A l'écart paissent tranquillement les pottoks, que l'on peut qualifier d'animaux préhistoriques puisque l'espèce est stable depuis environ 40 000 ans. Ils ont failli disparaître lorsque les hommes n'en ont plus eu l'utilisation au fond des mines, les pauvres... Là, ils ont l'air d'être libres et sauvages, mais en fait, ils possèdent tous une petite marque discrète à l'oreille qui indique leur appartenance à un éleveur de la vallée.

Pendant que je vaque à mes observations, nous apercevons deux hommes qui nous rattrapent à grande vitesse car ils font l'Artzamendi en courant ! Ils ont tout juste le temps de nous dire au passage qu'ils s'entraînent pour l'Euskal trail (orthographe non garantie) où ils devront parcourir par monts et par vaux deux fois 40 kilomètres sur deux jours.

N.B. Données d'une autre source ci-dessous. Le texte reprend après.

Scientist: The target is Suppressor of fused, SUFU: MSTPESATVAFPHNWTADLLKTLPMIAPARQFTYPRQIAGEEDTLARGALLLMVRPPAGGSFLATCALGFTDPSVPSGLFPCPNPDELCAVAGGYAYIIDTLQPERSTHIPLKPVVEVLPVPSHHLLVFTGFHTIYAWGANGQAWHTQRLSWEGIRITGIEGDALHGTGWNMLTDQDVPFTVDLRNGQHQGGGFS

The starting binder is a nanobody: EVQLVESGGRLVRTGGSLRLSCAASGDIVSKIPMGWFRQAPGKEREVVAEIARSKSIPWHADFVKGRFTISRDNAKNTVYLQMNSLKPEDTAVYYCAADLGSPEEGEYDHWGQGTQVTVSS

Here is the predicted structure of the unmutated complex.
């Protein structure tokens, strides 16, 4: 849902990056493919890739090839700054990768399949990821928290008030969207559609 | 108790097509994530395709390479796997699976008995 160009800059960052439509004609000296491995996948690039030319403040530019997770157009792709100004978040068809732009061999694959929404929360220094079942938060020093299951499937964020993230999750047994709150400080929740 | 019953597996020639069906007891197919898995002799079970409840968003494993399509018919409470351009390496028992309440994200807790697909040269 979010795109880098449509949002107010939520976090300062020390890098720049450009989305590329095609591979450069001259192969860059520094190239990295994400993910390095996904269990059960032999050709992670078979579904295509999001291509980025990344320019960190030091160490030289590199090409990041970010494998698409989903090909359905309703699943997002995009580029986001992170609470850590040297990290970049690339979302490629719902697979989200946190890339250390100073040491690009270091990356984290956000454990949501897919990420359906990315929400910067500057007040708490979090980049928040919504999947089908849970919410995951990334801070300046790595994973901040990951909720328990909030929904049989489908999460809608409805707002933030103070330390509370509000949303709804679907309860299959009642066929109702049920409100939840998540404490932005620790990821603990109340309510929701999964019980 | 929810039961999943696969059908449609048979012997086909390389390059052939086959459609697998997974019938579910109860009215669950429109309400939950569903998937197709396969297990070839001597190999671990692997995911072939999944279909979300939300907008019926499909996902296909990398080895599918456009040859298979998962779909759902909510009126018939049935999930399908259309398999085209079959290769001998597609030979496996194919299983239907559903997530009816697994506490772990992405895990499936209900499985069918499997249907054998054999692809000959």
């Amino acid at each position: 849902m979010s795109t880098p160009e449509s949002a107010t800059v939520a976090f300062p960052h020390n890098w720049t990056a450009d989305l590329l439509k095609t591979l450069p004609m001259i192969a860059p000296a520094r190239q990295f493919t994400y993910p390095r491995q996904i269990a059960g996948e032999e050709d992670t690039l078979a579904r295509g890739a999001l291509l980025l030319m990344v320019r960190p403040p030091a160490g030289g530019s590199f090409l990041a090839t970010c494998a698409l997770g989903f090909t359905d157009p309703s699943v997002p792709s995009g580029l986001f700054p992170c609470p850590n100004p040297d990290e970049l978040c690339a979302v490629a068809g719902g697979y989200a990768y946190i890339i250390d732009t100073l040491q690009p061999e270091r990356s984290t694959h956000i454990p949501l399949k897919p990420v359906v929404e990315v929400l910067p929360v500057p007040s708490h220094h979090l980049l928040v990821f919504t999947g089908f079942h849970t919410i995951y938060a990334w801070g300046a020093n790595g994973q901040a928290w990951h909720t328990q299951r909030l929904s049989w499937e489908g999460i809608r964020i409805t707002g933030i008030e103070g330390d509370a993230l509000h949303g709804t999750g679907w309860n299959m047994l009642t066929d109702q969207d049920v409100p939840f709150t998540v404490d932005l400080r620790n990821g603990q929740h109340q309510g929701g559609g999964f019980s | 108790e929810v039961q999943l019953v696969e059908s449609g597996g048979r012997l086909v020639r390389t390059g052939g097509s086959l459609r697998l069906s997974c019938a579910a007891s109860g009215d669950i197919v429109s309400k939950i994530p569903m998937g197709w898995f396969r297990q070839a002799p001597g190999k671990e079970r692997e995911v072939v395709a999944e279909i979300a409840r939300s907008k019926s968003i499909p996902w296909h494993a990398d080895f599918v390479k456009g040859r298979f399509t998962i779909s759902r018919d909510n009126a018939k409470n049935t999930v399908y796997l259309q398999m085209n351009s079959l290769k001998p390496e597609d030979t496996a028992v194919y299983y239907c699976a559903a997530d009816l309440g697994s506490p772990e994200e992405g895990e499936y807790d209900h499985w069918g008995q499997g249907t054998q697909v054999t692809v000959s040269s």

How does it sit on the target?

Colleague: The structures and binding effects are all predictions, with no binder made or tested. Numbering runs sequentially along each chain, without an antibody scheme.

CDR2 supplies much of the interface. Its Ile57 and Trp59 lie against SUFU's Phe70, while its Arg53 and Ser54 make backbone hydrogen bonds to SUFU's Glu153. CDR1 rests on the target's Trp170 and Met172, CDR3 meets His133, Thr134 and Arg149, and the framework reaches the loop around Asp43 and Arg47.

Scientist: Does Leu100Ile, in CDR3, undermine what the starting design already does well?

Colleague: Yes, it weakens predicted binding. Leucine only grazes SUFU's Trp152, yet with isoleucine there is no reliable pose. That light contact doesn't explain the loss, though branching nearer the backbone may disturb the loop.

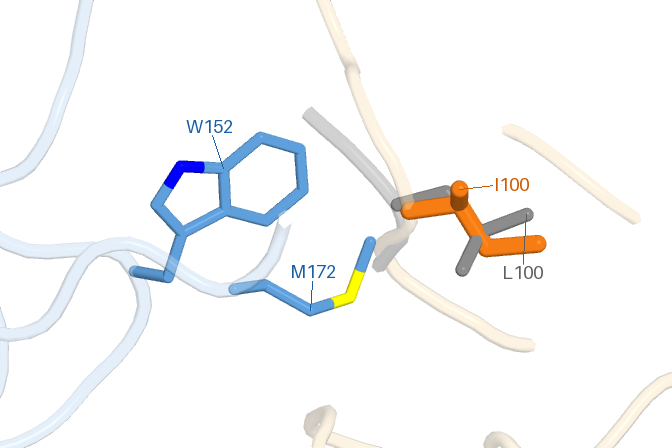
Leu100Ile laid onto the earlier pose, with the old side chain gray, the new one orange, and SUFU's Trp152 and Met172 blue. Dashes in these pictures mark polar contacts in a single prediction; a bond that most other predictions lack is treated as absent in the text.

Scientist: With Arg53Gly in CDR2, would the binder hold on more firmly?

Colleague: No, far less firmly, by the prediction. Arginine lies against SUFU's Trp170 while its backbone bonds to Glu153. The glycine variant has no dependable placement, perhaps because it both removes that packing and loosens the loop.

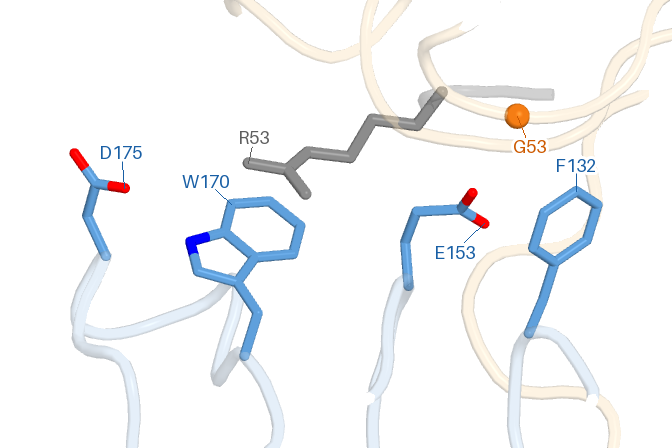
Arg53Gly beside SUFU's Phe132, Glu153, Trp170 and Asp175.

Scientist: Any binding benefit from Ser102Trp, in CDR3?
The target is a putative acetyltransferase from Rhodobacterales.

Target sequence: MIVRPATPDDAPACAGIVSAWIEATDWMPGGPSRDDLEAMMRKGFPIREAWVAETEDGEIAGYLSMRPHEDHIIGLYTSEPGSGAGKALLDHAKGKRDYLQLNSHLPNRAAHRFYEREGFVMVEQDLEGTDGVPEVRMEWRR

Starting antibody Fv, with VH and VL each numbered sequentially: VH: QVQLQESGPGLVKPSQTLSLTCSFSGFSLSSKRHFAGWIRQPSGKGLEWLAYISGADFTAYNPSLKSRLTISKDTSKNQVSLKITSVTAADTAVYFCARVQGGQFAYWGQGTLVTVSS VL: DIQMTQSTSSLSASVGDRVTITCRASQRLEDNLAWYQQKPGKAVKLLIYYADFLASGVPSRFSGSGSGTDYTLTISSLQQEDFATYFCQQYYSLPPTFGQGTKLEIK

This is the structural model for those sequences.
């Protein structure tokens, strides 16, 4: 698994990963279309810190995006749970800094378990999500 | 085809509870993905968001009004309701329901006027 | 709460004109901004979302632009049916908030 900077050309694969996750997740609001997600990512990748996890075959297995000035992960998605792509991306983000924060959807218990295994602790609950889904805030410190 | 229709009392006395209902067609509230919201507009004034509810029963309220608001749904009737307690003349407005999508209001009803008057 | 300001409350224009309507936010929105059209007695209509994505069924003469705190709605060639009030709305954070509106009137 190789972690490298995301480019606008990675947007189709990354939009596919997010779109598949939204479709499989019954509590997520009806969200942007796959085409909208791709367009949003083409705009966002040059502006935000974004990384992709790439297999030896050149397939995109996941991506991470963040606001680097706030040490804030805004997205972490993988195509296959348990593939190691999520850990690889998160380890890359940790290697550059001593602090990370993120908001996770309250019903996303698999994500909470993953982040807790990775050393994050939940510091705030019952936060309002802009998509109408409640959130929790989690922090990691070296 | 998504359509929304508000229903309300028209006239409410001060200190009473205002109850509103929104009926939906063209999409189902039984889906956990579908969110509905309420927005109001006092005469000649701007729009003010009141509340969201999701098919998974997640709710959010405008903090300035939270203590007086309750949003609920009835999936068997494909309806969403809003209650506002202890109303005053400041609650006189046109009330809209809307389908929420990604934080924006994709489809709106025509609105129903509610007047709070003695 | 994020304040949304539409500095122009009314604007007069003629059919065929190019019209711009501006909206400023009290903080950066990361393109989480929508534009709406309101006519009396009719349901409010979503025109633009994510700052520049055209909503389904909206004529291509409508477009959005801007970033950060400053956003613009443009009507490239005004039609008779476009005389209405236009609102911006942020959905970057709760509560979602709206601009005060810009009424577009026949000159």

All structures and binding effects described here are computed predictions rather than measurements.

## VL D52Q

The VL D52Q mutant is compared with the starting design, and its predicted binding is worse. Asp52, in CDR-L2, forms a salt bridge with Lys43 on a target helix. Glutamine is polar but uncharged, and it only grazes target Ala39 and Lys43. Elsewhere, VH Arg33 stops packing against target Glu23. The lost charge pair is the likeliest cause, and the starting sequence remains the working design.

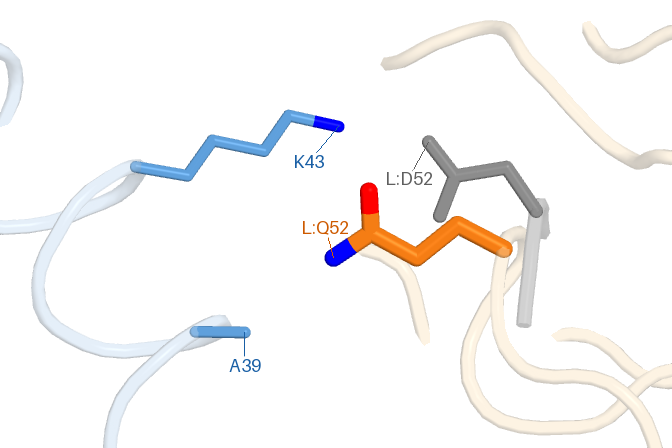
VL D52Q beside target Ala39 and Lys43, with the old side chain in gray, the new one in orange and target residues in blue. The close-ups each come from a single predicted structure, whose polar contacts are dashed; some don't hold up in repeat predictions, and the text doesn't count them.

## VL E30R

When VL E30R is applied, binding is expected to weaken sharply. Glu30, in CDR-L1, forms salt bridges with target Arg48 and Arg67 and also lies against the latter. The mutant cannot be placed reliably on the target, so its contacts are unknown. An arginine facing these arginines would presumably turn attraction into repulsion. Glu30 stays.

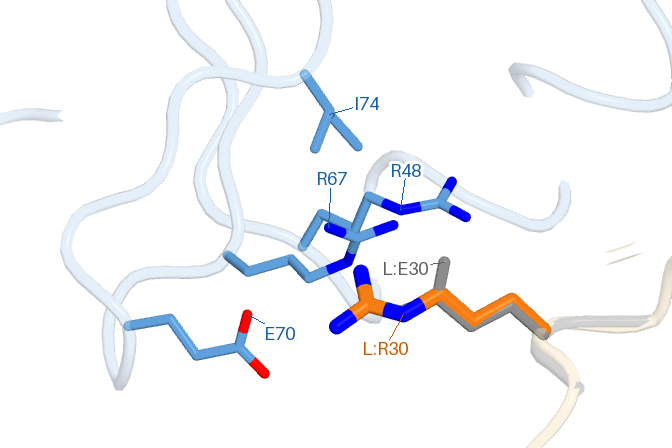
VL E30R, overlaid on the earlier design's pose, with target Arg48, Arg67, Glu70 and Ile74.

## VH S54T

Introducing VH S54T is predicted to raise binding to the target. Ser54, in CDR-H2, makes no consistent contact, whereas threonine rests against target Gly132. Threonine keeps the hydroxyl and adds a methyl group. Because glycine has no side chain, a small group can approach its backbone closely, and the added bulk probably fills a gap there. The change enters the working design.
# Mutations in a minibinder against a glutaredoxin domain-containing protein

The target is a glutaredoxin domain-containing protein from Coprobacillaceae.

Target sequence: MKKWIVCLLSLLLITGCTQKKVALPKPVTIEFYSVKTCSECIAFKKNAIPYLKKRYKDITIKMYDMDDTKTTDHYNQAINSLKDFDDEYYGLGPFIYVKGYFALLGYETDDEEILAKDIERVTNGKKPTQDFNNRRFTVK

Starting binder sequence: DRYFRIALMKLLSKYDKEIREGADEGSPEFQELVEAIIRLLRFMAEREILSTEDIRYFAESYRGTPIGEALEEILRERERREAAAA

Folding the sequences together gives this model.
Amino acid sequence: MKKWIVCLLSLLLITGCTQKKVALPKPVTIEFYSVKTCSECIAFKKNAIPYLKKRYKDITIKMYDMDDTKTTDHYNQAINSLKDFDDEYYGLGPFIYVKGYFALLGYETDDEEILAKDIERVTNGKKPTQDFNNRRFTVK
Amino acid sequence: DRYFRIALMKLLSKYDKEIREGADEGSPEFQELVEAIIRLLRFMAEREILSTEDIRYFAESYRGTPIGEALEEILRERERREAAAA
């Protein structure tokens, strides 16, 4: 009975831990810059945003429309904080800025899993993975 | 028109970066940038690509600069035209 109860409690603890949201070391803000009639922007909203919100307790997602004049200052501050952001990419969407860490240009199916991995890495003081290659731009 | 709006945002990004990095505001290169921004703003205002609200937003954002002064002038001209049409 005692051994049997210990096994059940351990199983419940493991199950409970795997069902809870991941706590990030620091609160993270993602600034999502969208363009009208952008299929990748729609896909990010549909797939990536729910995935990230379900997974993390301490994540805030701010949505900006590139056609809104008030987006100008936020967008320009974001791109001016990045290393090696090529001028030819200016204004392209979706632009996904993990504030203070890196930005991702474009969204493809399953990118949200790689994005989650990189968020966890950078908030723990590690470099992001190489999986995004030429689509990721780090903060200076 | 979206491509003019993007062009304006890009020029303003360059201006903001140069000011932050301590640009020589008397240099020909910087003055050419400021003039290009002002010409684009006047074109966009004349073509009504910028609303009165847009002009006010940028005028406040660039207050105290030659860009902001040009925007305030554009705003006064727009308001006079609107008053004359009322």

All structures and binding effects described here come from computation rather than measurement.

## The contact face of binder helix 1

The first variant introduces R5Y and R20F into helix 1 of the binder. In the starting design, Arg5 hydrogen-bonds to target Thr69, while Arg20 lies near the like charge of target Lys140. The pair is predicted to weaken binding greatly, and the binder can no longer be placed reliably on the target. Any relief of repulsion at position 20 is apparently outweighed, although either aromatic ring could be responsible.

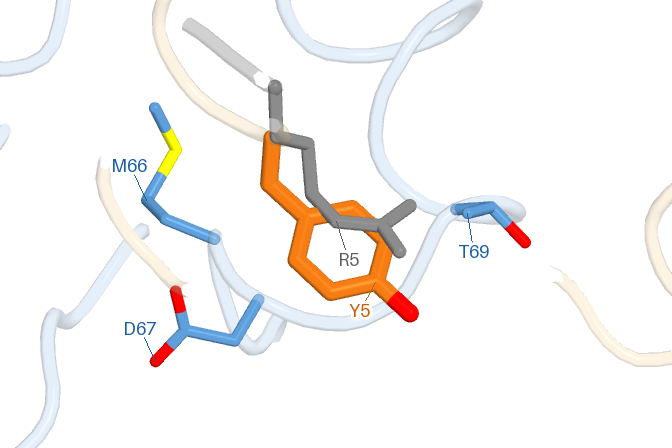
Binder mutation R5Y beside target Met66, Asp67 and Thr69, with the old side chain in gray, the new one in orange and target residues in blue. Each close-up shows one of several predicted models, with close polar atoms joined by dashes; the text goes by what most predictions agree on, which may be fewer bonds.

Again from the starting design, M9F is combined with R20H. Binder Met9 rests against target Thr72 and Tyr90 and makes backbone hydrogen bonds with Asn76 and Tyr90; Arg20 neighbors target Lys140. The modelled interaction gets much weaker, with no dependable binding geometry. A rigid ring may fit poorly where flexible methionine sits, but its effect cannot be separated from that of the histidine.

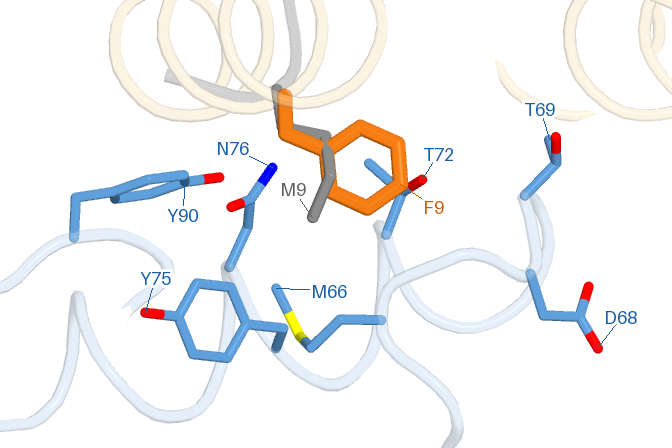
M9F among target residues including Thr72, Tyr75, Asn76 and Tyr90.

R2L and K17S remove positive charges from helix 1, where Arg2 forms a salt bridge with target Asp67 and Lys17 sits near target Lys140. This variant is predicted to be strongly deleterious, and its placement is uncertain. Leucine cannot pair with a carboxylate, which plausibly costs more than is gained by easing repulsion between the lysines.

Le premier dépasse Max, abasourdi, qui accélère dans le sillage, puis les deux champions redescendent encore plus vite et disparaissent, comme dans un rêve... Un peu plus tard, nous en verrons deux autres, un peu moins bons, puis un homme d'un certain âge, qui parcourt le dernier raidillon en marchant, tout de même ! C'est qu'ils nous donneraient des complexes !

Nous nous arrêtons au pied du radar qui ronronne doucement durant sa giration perpétuelle et ne passons pas sur le versant sud où nous aurions pu voir l'un des sites préhistoriques les plus complets du Pays Basque où sont réunis des dolmens, des menhirs et des cromlechs, monuments mégalithiques érigés il y a 3000 ans. Plus prosaïquement, nous profitons de la pause pour nous restaurer un peu après l'effort, et surtout nous couvrir, car un vent frais s'est levé, annonciateur d'un changement de temps : des nuages commencent à s'amonceler à l'horizon, il est temps de redescendre.

Sur notre gauche s'élève le Mondarrain au sommet crénelé caractéristique, dont nous avons escaladé les falaises à la suite de John, le fils de Max. Autrefois s'y trouvait un château que se disputèrent au XIIIème siècle le roi de Navarre et le roi d'Angleterre... Un bourdonnement nous fait tourner la tête. C'est un petit avion à hélice qui passe entre les montagnes, à très basse altitude. Il retourne probablement sur le petit terrain d'aviation de la colline d'Urzumu après avoir lâché un planeur aux longues ailes blanches. Jean-Louis grappille quelques cerises avant de regagner la voiture, à midi, comme prévu : quelle organisation !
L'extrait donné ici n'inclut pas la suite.